Senate Passes Agriculture
Bill
The
Associated Press
Oct. 25, 2001
WASHINGTON –– The Senate voted 91-5 Thursday to
pass a $73.9 billion spending bill that is slightly less than President Bush
requested for agriculture, nutrition programs and the Food and Drug
Administration.
Roughly half the bill's total for fiscal year 2002, about $35.8 billion,
goes for feeding programs such as food stamps and child nutrition. The overall
level is $78 million below the president's request but is $870 million above
the 2001 spending level, not counting a $3.6 billion emergency farm package.

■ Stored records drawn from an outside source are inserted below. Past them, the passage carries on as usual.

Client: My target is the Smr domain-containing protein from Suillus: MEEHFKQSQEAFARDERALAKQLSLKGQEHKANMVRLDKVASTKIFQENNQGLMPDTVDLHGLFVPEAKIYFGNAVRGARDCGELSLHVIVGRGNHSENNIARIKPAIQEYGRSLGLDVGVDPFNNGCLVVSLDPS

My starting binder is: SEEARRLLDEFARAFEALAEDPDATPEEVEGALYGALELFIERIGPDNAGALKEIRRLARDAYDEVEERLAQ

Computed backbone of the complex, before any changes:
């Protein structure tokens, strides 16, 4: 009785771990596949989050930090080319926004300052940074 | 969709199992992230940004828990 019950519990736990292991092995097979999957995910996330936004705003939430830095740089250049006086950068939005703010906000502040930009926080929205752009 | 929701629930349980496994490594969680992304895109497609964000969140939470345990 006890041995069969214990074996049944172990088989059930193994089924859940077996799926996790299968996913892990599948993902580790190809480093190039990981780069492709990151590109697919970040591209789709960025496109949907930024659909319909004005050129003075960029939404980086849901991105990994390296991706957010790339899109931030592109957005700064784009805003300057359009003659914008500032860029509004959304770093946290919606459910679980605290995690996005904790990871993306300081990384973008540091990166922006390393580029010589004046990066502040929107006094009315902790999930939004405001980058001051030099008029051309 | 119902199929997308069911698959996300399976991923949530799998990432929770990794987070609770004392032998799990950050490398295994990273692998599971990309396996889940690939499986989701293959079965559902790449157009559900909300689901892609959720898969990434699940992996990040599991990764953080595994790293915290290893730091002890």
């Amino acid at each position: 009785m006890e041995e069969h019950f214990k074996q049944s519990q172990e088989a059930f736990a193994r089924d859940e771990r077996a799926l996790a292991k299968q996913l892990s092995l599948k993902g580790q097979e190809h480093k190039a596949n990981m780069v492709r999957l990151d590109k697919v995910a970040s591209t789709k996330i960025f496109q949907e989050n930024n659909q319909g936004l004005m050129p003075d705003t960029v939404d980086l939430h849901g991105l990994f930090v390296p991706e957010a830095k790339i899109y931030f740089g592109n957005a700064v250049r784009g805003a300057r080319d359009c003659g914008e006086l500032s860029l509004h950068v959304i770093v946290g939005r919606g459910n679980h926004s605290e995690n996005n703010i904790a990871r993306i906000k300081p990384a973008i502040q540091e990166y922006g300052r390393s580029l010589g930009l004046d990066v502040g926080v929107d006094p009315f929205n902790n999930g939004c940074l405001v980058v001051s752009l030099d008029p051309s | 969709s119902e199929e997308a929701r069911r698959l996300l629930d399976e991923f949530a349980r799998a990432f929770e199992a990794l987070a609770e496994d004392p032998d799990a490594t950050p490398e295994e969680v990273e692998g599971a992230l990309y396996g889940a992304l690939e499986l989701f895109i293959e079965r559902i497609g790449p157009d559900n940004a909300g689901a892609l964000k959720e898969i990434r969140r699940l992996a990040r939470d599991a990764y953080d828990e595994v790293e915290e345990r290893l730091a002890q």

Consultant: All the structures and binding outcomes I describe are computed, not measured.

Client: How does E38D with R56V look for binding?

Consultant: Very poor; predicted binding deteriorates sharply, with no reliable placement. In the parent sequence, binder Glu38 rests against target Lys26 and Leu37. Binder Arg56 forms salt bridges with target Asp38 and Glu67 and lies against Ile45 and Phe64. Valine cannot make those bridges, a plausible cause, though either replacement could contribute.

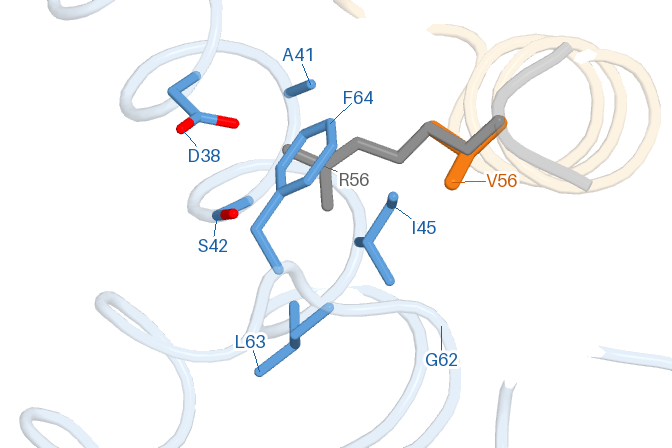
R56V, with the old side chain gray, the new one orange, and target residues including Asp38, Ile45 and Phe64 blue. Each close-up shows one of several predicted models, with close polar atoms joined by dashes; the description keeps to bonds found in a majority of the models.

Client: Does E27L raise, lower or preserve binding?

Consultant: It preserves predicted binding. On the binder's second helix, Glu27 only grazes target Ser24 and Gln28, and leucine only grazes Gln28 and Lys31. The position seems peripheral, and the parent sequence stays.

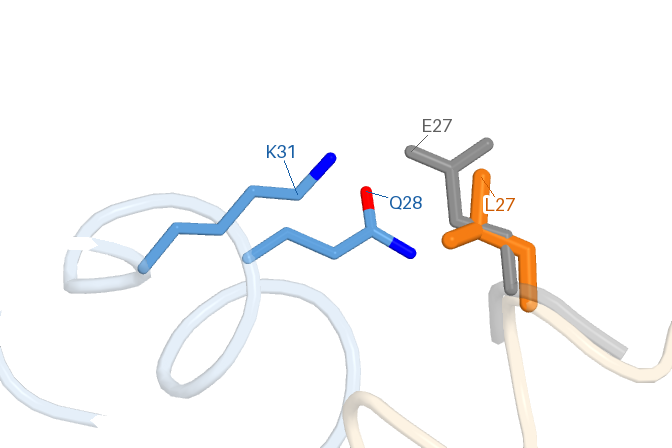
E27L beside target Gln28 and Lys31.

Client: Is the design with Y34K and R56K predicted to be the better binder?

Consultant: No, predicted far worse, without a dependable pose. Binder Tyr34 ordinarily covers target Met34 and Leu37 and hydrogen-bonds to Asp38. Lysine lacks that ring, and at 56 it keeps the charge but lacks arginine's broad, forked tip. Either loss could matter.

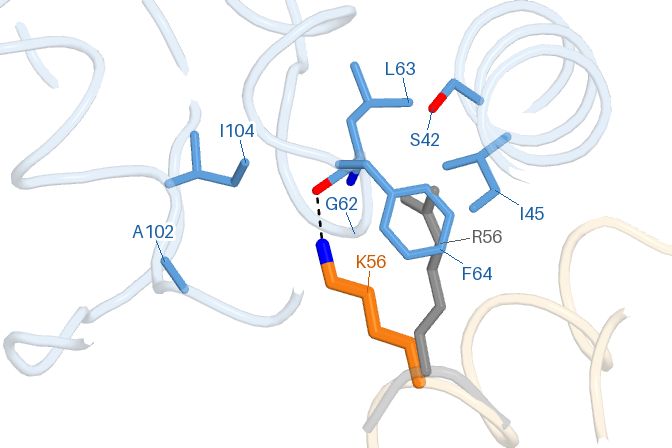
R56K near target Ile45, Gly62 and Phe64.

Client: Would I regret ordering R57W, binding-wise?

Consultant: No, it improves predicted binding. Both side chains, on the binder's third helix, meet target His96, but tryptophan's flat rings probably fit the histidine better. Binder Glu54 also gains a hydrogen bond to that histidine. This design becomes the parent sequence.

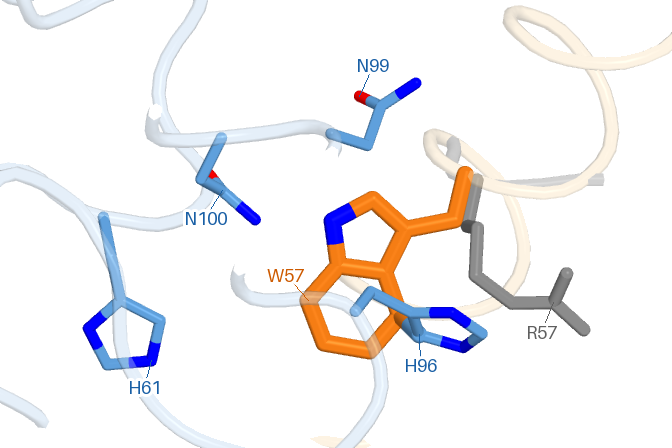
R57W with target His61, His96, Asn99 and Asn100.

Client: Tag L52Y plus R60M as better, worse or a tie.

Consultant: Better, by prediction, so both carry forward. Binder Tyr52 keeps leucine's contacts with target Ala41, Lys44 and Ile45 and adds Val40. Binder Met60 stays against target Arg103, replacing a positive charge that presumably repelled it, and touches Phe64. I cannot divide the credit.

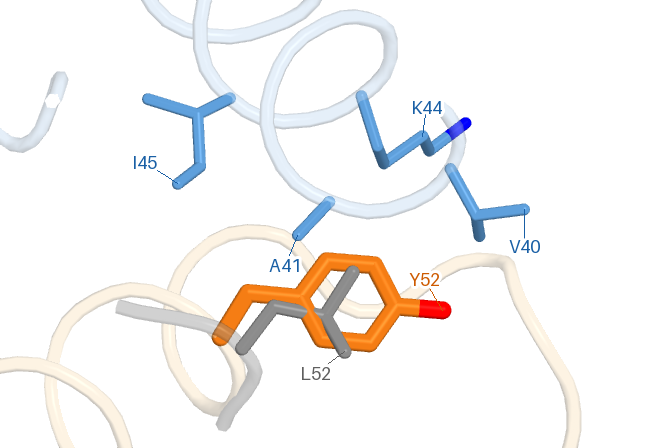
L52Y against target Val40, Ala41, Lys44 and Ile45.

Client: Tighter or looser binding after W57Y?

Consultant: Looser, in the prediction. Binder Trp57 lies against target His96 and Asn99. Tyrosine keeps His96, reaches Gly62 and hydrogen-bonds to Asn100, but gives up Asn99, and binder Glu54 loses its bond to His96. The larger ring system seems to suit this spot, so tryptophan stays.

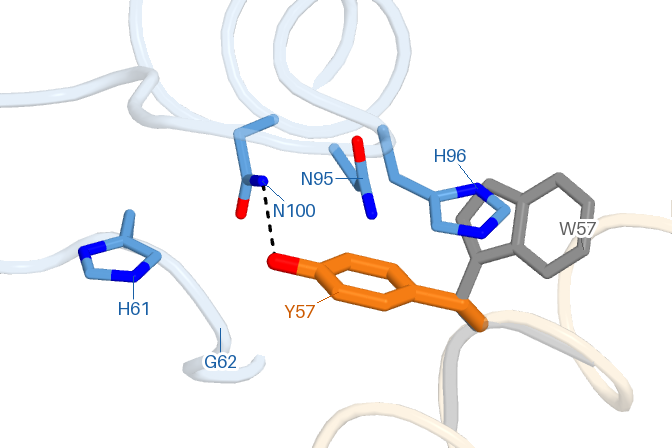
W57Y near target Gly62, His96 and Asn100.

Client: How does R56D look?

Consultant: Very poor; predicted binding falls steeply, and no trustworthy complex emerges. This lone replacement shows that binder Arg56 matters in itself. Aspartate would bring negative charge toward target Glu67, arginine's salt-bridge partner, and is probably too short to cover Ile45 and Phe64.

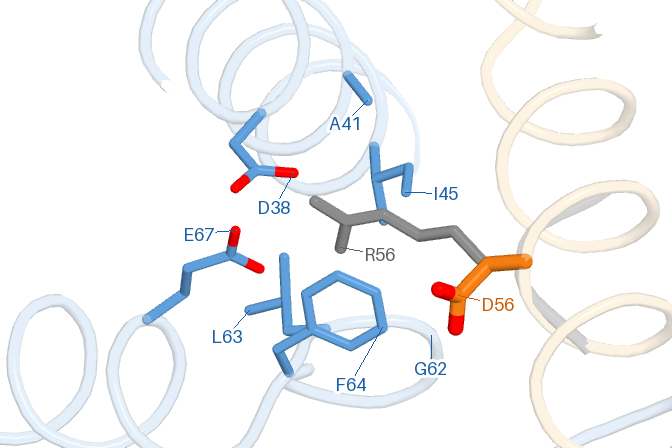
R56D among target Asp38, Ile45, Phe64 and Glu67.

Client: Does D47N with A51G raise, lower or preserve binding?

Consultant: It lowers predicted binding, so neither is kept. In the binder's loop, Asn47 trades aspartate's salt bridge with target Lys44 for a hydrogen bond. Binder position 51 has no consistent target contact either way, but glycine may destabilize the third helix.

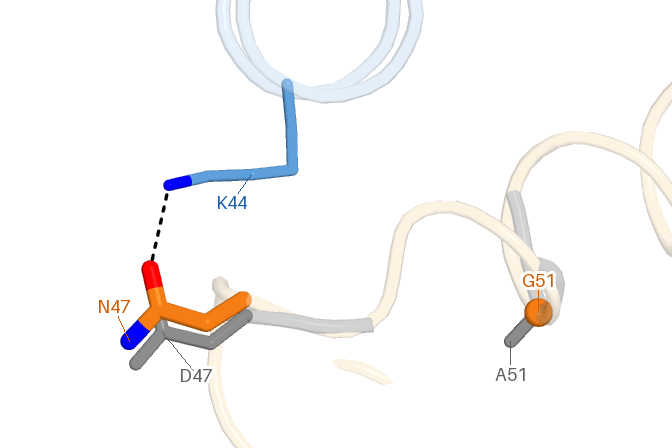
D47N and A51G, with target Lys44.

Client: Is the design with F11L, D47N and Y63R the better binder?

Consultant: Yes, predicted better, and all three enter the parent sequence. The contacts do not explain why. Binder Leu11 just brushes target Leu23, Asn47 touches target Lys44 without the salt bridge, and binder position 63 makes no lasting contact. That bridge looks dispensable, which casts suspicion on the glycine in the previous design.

The legislation provides $108 million more than last year for conservation
programs in the Agriculture Department, $800 million more for farm credit and
$20.5 million more for food safety.
By a 50-45 vote, the Senate effectively turned back an amendment by Sen. Tom
Harkin, D-Iowa, that would have given the Agriculture Department greater
ability to set and enforce rules requiring meat processing plants to reduce
contamination pathogens such as salmonella. An identical amendment failed by
one vote last year.
The legislation now goes into a conference committee to work out differences
with the House, which passed its $74.3 billion version on July 11. The House
bill includes several contentious issues not addressed by the Senate, including
a "drug reimportation" amendment that would allow people to buy
U.S.-made prescription drugs from abroad by mail and other means.
With Congress having completed just two of the 13 annual spending bills for
the new fiscal year, both the House and Senate voted without dissent Thursday
to let federal agencies continue functioning through Nov. 16. The temporary
spending measure is the fourth one since fiscal 2002 began Oct. 1.